EXERCISE BRIEF: Below are the records; how many of their lines contain "QIDEDDYTLEDLLDMLAKLAASGNSAAKKLYKAFKRAVDSGDDDDDDIIFSRSQLRQILQKIAERQ"? Reply only with that figure.
[GIVEN RECORDS Boundary: Start]
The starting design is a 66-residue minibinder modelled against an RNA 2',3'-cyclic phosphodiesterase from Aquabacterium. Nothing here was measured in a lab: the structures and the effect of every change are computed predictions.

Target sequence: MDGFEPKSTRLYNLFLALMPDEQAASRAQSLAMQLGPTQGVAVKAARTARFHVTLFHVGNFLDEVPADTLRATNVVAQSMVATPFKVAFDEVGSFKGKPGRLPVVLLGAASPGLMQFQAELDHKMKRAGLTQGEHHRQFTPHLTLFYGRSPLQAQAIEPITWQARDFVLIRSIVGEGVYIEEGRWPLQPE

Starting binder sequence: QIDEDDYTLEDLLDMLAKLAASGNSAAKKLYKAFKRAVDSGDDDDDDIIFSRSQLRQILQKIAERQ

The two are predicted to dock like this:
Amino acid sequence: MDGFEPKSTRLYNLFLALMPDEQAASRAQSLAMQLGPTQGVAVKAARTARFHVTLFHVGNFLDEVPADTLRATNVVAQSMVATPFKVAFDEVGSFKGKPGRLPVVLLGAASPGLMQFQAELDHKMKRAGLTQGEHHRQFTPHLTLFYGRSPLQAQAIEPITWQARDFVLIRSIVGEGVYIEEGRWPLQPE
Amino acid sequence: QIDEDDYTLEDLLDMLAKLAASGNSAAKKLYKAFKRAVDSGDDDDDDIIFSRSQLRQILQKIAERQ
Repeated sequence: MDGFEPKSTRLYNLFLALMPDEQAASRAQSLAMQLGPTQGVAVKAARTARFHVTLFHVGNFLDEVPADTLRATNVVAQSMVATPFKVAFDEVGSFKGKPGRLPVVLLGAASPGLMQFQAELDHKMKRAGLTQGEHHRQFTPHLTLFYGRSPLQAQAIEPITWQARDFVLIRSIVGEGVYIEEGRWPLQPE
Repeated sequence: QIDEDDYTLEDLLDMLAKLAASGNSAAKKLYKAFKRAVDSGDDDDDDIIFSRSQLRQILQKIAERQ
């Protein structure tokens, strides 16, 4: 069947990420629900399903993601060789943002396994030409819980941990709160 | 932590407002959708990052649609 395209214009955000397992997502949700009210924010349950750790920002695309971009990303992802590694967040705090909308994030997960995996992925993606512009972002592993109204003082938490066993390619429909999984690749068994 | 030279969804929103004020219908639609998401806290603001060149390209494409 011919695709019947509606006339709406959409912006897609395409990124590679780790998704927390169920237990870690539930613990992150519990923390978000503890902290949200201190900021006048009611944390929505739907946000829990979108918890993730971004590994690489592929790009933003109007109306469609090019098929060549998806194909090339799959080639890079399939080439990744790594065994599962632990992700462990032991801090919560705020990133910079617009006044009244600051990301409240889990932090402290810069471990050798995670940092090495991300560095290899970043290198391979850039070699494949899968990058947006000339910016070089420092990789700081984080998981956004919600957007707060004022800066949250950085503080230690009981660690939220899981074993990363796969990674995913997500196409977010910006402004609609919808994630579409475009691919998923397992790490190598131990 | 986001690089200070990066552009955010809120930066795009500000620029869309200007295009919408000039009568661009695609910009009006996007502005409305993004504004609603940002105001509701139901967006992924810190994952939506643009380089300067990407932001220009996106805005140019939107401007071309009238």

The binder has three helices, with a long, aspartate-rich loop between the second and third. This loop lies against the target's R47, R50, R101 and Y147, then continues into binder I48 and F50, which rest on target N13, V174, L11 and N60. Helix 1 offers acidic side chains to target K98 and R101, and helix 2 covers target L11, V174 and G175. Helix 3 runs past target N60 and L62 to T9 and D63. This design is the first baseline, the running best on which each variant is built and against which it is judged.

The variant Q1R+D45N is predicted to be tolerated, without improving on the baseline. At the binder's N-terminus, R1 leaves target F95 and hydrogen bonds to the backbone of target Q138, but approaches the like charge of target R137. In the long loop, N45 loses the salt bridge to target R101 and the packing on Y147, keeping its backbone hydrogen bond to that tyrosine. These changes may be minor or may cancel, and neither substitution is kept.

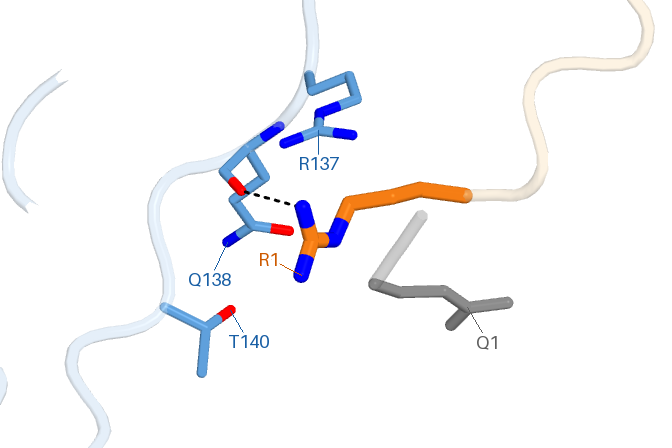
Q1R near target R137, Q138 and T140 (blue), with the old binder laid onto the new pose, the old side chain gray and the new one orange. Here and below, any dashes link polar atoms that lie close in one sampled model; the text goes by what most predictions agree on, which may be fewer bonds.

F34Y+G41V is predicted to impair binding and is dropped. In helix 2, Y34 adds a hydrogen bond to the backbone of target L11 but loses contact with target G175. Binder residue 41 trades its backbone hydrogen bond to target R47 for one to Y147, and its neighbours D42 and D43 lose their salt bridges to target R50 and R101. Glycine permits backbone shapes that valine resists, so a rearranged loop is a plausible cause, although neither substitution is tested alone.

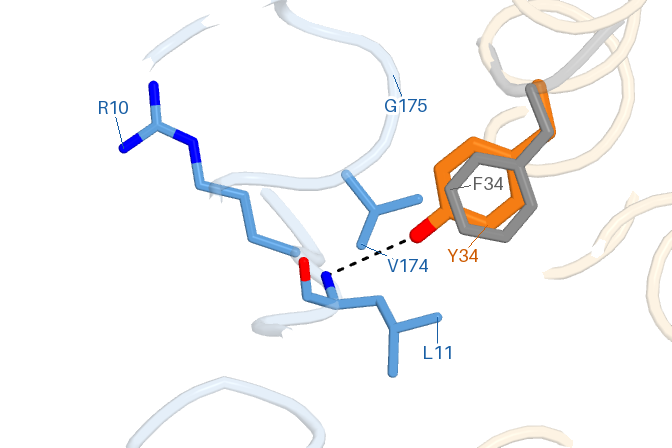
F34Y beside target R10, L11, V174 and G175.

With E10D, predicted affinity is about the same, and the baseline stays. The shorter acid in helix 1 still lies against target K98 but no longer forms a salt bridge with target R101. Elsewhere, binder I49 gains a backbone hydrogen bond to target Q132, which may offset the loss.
[GIVEN RECORDS Boundary: End]
SOLUTION: 3